## Records supplied
● ● ● ● ●

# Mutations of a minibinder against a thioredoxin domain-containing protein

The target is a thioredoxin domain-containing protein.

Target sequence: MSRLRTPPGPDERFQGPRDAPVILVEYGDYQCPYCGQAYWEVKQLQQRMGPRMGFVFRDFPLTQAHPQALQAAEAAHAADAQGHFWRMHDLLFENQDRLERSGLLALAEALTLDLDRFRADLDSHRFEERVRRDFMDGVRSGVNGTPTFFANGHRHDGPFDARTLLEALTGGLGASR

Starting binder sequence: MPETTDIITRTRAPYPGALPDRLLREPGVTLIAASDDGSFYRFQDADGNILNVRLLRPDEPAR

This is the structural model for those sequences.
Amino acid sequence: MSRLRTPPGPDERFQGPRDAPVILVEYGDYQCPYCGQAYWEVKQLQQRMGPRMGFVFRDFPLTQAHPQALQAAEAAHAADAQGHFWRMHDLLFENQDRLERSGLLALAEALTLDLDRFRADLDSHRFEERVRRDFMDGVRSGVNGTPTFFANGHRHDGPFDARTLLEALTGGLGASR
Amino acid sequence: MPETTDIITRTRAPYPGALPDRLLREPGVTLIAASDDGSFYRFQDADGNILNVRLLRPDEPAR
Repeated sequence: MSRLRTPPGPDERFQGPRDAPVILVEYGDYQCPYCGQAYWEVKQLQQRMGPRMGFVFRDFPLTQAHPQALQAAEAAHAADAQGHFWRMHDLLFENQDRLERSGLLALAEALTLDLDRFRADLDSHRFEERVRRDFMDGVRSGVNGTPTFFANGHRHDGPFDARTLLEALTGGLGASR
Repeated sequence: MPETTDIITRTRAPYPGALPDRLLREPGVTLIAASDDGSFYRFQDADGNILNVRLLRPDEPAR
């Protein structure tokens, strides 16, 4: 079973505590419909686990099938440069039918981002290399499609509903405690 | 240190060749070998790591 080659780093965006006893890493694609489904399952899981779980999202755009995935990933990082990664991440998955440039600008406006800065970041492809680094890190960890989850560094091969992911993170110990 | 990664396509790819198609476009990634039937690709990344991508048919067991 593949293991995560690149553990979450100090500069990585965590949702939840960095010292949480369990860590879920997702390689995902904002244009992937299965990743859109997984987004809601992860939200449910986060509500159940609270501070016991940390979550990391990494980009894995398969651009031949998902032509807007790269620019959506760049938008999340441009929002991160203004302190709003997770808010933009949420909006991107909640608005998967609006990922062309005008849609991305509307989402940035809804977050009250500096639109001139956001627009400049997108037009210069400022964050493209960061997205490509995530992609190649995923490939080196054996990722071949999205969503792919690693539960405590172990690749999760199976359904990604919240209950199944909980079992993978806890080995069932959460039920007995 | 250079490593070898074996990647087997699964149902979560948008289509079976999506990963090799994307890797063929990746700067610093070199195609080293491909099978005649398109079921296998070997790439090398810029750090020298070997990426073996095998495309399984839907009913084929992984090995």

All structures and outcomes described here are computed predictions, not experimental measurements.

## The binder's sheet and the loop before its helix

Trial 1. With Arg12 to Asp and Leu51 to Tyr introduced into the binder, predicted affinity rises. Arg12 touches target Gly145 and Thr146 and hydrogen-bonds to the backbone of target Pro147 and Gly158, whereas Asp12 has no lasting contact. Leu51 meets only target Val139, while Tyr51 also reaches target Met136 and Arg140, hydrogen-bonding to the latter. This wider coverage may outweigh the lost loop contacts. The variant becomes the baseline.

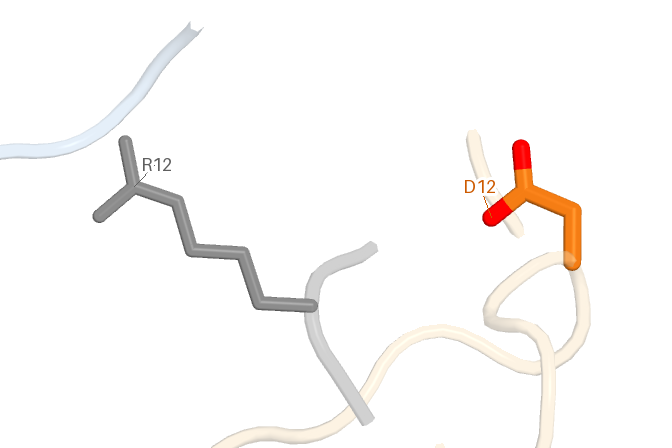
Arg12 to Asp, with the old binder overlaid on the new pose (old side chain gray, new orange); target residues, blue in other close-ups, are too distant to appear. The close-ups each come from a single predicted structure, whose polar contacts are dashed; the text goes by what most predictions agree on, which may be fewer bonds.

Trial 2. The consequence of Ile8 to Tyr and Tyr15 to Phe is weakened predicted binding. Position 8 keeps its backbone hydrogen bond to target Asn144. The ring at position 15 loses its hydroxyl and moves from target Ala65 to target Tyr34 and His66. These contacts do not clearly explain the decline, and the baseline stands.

● ● ● ● ●

## What you are asked to do
Each line in the listing above that includes "containing" is to be copied.

## Your response
# Mutations of a minibinder against a thioredoxin domain-containing protein
The target is a thioredoxin domain-containing protein.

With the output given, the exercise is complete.